Simple Harmonic Motion

When the restoring force on an oscillating object is proportional to its displacement (that is, when

F \sim y (t)

), then the oscillation is called simple harmonic motion. If we graph the displacement of such an oscillation as a function of time, we find that the displacement is sinusoidal-- it looks like a sine or cosine function.

We can write the displacement as a cosine (in radians mode):

y (t) = A \cos (2 π \frac{t}{T} + ϕ_{0})

where

$A$ is the amplitude of the oscillation
$T$ is the period of the oscillation
$ϕ_{0}$ is a number called the initial phase, which depends on where in the cycle the oscillation is at $t = 0$ . Most times we'll assume that $ϕ_{0} = 0$ for simplicity.

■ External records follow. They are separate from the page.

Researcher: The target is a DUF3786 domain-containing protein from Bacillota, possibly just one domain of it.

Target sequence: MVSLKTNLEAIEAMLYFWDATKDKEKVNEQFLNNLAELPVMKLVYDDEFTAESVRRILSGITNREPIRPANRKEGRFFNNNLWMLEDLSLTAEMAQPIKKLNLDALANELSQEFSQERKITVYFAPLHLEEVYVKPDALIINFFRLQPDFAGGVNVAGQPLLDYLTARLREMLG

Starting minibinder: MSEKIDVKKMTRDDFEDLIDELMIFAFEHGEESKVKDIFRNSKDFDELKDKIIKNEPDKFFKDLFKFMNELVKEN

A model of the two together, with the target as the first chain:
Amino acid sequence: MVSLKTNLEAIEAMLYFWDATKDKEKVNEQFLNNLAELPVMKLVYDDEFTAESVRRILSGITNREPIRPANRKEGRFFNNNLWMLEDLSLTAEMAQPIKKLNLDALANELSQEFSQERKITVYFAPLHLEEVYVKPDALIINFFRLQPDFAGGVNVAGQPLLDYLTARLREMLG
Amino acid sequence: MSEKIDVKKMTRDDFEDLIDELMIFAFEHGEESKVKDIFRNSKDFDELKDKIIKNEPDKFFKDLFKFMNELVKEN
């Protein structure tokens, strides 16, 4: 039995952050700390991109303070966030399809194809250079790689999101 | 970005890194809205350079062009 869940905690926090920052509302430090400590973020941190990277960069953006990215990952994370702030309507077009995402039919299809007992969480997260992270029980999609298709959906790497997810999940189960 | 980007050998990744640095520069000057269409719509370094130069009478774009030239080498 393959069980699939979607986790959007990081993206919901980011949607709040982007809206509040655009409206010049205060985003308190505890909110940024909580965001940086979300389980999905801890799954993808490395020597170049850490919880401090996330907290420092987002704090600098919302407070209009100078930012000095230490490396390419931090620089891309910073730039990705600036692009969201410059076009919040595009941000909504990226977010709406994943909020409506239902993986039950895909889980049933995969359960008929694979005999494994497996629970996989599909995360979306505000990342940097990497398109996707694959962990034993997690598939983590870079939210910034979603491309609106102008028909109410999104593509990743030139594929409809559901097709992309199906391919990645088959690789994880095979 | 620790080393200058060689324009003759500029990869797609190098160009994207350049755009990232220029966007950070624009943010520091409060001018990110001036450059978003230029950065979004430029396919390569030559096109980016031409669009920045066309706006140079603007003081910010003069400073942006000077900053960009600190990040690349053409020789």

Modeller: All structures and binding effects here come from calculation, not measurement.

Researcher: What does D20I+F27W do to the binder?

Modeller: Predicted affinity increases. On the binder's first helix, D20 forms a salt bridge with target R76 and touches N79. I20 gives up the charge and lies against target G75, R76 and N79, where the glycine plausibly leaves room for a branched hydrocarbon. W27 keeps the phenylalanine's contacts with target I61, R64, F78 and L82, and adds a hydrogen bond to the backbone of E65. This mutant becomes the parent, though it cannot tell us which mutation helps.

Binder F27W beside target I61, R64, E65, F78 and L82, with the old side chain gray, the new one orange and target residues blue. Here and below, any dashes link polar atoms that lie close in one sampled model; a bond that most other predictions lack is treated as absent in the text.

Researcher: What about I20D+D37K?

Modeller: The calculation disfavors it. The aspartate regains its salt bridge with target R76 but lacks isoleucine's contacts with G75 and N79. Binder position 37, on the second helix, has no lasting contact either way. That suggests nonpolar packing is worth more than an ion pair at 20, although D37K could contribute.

For example, if $ϕ_{0} = 0$ , then $y (t = 0) = A \cos (2 π \frac{0}{T}) = A \cos 0 = A$ because $\cos 0 = 1$ (see Trigonometric Functions). At $t = T$ , it will have completed exactly one cycle, and its displacement is now $y (t = T) = A \cos (2 π \frac{T}{T}) = A \cos 2 π = A$ because $\cos 2 π = 1$ . (We must work with radians in this section!)

Because $f = \frac{1}{T}$ , we can also write the displacement as

y (t) = A \cos (2 π f t + ϕ_{0})

Physicists like this version because we don't like writing fractions if we can avoid it.